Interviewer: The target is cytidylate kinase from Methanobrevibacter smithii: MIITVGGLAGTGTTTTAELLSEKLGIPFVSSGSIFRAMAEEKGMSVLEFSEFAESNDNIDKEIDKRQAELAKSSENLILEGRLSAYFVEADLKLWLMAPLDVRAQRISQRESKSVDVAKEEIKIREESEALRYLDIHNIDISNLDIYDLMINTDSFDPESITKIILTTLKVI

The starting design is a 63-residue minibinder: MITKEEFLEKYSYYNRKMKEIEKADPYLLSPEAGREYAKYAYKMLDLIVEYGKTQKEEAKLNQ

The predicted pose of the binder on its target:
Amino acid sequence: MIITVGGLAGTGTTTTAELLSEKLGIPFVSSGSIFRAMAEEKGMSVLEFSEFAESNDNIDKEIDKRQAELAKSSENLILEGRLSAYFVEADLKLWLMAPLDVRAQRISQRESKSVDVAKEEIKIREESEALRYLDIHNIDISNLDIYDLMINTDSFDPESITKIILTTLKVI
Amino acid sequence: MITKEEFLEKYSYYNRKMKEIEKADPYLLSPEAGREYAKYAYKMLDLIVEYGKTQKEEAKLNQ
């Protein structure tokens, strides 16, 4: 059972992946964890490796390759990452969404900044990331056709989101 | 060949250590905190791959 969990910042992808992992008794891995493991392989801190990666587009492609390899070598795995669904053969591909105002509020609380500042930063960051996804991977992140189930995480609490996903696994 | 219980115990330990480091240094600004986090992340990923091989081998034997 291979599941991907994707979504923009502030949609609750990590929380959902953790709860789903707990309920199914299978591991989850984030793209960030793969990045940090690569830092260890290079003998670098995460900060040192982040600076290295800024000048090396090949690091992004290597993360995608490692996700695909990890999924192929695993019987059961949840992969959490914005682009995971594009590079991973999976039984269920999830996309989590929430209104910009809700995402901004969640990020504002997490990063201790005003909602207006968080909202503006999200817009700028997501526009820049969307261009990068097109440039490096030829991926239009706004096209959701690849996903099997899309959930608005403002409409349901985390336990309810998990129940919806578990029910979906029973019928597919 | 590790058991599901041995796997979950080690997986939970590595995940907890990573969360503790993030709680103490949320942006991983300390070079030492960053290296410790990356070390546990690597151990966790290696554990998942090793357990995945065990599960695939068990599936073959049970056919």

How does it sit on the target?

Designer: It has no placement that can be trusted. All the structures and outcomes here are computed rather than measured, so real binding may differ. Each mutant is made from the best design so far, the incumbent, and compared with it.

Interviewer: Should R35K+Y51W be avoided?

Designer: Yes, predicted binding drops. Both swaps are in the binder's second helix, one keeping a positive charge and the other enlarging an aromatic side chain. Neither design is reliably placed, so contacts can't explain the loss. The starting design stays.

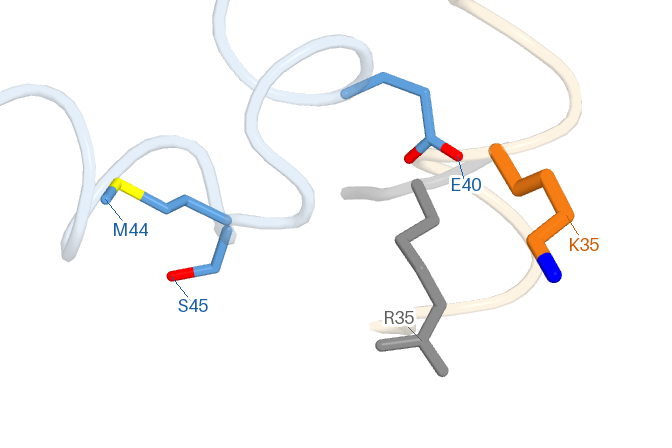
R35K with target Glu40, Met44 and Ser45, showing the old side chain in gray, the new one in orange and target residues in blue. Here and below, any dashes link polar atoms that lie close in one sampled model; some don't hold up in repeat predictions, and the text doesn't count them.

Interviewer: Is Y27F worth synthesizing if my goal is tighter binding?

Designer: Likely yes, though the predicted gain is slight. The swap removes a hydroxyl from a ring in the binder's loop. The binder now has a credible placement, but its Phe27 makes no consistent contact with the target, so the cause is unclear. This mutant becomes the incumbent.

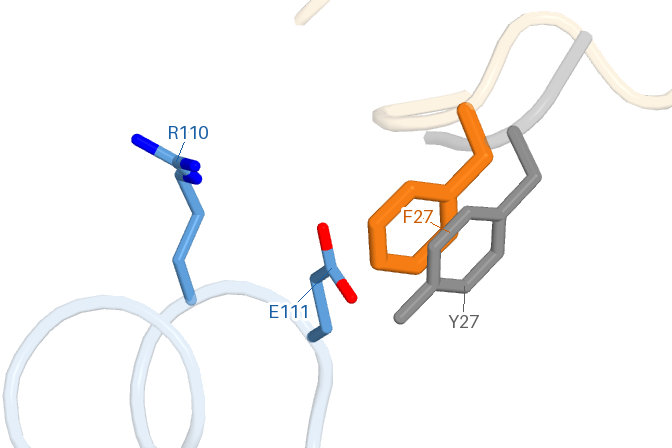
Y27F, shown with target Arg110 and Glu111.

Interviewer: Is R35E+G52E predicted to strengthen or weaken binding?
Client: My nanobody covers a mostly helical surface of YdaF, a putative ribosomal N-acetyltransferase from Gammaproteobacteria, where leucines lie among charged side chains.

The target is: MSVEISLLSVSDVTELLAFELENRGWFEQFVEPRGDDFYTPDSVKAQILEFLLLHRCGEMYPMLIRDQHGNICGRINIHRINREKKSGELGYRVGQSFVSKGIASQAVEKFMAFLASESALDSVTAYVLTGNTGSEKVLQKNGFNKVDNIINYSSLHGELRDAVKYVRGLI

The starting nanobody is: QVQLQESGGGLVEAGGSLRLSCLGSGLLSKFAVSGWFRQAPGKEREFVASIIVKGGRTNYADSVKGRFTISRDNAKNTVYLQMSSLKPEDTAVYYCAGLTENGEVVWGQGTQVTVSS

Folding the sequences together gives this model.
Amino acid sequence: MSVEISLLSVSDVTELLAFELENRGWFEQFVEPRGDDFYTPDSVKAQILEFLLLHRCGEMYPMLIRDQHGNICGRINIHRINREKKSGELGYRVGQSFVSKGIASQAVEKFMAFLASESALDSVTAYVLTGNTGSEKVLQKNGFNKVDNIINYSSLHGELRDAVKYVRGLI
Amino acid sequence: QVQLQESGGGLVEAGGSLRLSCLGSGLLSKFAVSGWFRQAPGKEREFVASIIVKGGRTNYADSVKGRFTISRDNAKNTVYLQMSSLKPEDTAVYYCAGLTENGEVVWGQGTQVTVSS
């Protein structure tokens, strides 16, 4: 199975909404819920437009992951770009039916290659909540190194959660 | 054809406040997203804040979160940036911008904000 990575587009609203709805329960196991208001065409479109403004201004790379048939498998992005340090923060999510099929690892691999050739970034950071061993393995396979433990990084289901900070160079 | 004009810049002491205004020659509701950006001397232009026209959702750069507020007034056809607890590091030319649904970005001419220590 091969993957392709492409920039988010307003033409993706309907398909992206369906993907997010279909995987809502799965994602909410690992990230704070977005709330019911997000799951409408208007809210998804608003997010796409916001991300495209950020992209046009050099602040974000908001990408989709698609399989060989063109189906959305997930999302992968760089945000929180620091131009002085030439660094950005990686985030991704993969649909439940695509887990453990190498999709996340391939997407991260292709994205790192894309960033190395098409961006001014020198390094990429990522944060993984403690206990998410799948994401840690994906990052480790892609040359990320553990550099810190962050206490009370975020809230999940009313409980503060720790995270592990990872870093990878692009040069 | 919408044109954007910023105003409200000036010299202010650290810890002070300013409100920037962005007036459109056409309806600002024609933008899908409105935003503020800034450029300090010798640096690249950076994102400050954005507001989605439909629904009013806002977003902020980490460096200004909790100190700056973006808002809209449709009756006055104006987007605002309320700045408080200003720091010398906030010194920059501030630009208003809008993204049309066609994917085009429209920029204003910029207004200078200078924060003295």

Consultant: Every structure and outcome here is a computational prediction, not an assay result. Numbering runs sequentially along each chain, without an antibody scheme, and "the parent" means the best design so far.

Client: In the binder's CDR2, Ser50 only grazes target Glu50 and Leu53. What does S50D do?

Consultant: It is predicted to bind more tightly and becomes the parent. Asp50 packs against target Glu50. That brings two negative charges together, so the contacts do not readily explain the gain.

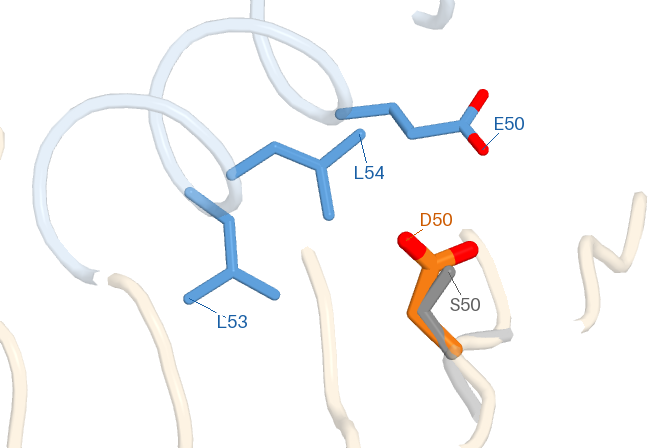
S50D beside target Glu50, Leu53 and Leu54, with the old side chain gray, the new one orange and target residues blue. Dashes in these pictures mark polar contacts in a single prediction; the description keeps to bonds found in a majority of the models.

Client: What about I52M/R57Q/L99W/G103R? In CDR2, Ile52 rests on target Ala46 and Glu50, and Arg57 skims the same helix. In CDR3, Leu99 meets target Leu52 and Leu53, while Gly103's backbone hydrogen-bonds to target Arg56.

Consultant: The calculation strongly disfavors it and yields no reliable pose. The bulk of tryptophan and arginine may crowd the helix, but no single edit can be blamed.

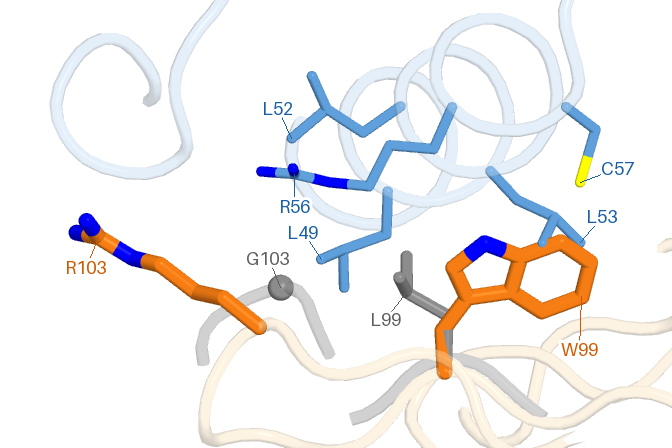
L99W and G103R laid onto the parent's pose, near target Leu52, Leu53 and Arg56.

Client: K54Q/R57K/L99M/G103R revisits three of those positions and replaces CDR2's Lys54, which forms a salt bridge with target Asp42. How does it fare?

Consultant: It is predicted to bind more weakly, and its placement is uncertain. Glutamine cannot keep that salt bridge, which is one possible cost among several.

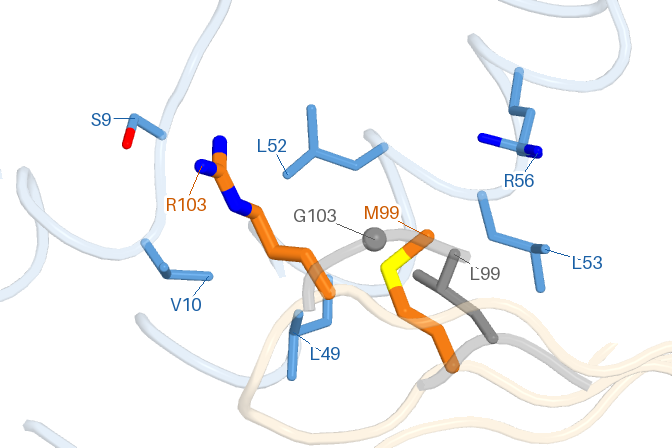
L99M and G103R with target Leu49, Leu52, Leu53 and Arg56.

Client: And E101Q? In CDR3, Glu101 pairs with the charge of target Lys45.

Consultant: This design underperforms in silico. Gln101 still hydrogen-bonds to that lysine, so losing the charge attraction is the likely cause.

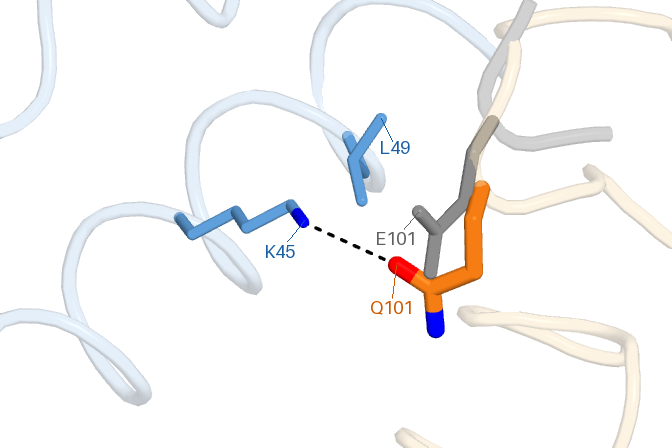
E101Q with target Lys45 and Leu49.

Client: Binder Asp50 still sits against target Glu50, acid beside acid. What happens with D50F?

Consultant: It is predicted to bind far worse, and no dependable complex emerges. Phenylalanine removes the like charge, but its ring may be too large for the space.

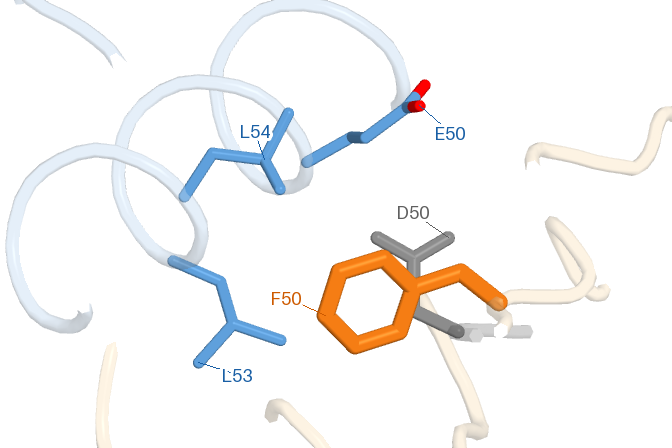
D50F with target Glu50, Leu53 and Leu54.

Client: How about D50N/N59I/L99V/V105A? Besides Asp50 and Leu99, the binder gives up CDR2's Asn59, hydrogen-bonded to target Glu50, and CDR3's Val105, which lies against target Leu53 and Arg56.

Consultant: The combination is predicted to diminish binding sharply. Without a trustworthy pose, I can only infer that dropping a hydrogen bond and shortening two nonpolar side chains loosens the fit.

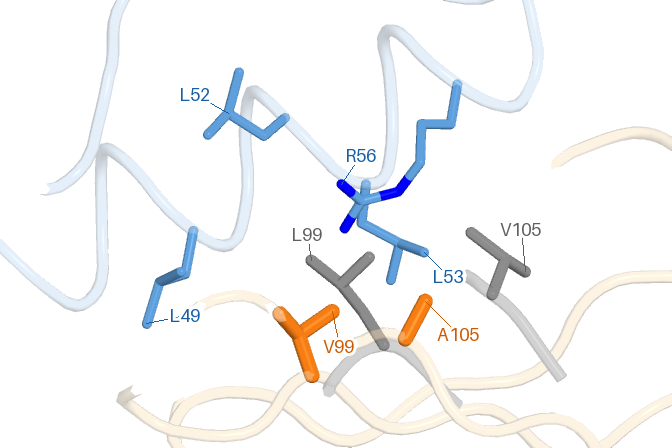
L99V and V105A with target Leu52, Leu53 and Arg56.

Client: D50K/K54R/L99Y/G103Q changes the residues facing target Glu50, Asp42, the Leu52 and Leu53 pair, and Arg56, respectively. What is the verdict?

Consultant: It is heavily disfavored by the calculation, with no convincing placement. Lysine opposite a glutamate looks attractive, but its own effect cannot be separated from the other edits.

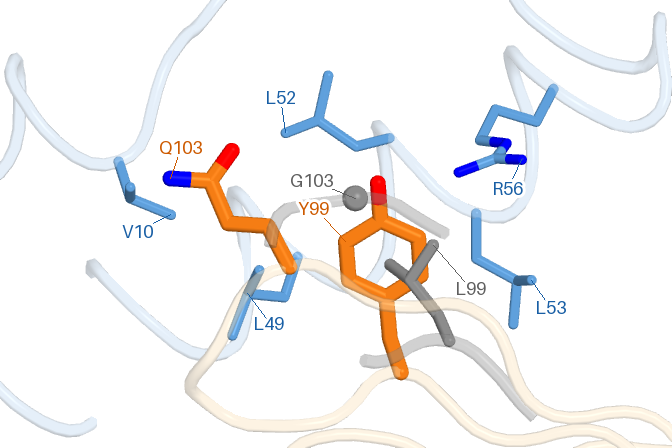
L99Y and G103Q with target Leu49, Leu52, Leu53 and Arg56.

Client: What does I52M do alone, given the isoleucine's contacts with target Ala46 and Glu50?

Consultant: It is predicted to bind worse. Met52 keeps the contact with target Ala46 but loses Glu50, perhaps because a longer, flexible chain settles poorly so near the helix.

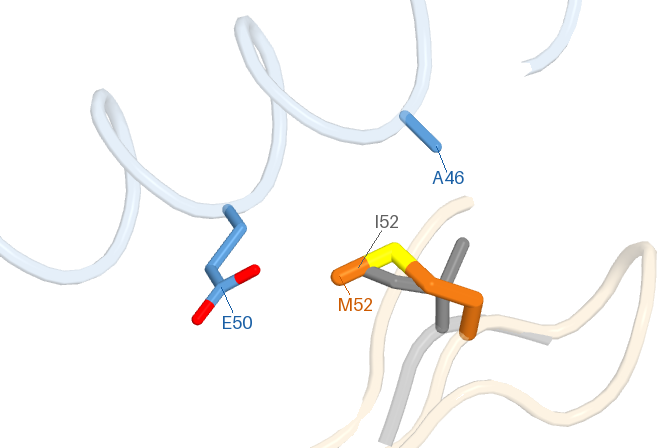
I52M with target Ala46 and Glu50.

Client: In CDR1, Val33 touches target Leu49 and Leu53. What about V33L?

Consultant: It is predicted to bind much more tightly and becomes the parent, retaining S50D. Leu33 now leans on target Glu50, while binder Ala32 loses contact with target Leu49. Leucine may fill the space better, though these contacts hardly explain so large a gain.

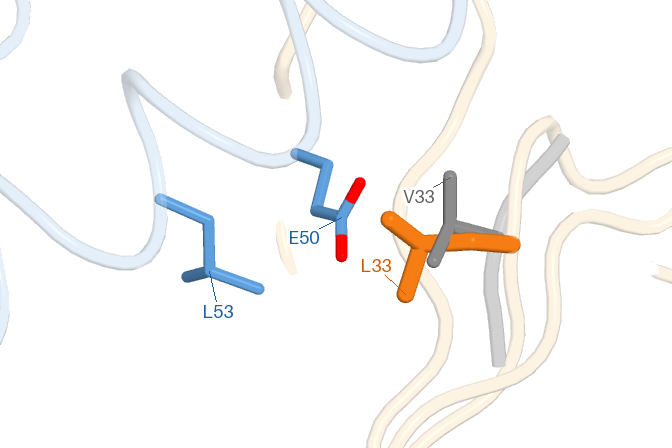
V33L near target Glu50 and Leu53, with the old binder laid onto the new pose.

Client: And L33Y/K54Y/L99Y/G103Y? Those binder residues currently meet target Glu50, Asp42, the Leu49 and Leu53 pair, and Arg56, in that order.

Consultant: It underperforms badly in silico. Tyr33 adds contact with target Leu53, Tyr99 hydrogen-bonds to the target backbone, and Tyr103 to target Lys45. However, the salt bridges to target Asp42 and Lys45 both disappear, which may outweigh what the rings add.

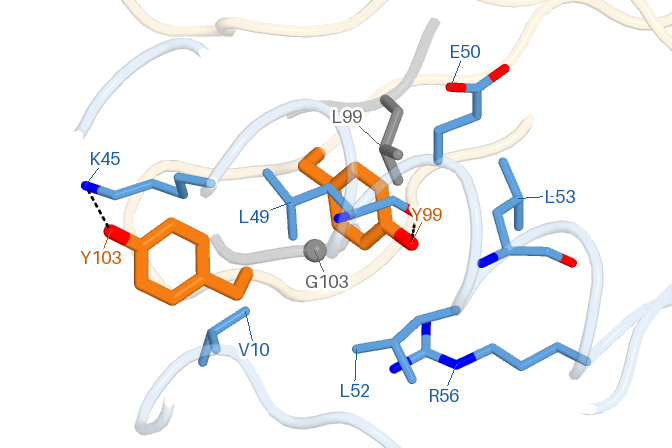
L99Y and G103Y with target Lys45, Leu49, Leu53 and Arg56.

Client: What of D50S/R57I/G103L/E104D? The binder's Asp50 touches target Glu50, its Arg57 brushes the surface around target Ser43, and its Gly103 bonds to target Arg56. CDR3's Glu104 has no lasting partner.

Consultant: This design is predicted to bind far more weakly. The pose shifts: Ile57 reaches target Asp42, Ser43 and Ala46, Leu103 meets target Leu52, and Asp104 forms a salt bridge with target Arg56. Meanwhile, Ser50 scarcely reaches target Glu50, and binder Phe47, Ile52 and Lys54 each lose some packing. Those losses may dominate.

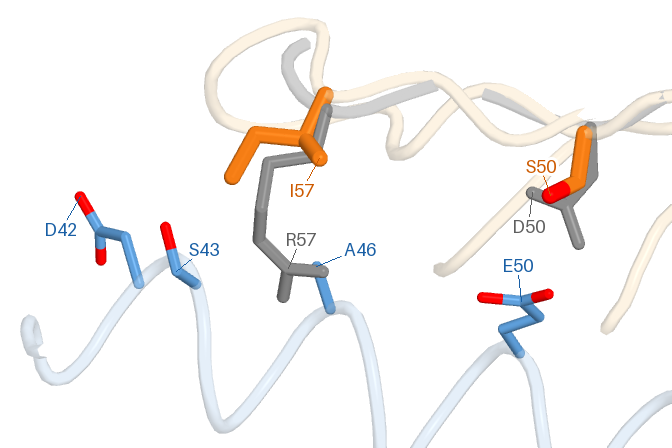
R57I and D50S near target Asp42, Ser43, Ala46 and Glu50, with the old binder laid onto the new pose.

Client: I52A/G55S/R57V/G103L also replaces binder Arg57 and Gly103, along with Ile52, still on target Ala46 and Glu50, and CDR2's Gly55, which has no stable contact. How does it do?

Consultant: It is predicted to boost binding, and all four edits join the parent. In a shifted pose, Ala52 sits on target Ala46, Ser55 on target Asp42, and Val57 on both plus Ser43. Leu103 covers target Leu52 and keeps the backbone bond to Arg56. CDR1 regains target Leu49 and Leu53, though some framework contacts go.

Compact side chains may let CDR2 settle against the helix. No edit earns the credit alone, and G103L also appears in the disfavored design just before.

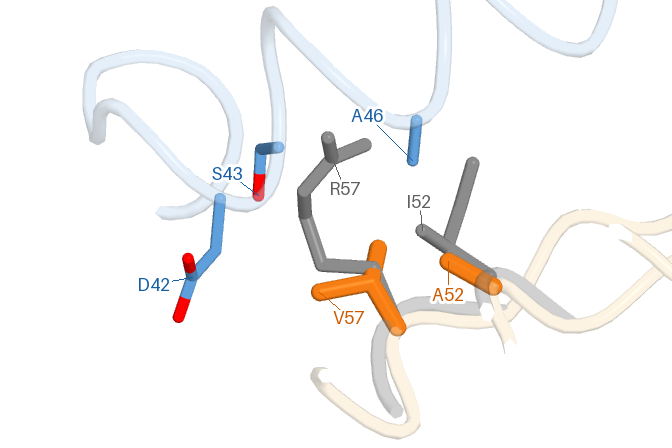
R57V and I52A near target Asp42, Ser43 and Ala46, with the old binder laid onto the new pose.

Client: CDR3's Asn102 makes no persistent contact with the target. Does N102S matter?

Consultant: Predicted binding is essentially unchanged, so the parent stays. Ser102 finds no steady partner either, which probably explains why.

^^^^

# Exercise prompt
Skip every picture, and restate word for word only the lines above from the line containing "Consultant: It is predicted to bind worse." to the line containing "Consultant: This design is", both of them included.

# Response
Consultant: It is predicted to bind worse. Met52 keeps the contact with target Ala46 but loses Glu50, perhaps because a longer, flexible chain settles poorly so near the helix.

I52M with target Ala46 and Glu50.

Client: In CDR1, Val33 touches target Leu49 and Leu53. What about V33L?

Consultant: It is predicted to bind much more tightly and becomes the parent, retaining S50D. Leu33 now leans on target Glu50, while binder Ala32 loses contact with target Leu49. Leucine may fill the space better, though these contacts hardly explain so large a gain.

V33L near target Glu50 and Leu53, with the old binder laid onto the new pose.

Client: And L33Y/K54Y/L99Y/G103Y? Those binder residues currently meet target Glu50, Asp42, the Leu49 and Leu53 pair, and Arg56, in that order.

Consultant: It underperforms badly in silico. Tyr33 adds contact with target Leu53, Tyr99 hydrogen-bonds to the target backbone, and Tyr103 to target Lys45. However, the salt bridges to target Asp42 and Lys45 both disappear, which may outweigh what the rings add.

L99Y and G103Y with target Lys45, Leu49, Leu53 and Arg56.

Client: What of D50S/R57I/G103L/E104D? The binder's Asp50 touches target Glu50, its Arg57 brushes the surface around target Ser43, and its Gly103 bonds to target Arg56. CDR3's Glu104 has no lasting partner.

Consultant: This design is predicted to bind far more weakly. The pose shifts: Ile57 reaches target Asp42, Ser43 and Ala46, Leu103 meets target Leu52, and Asp104 forms a salt bridge with target Arg56. Meanwhile, Ser50 scarcely reaches target Glu50, and binder Phe47, Ile52 and Lys54 each lose some packing. Those losses may dominate.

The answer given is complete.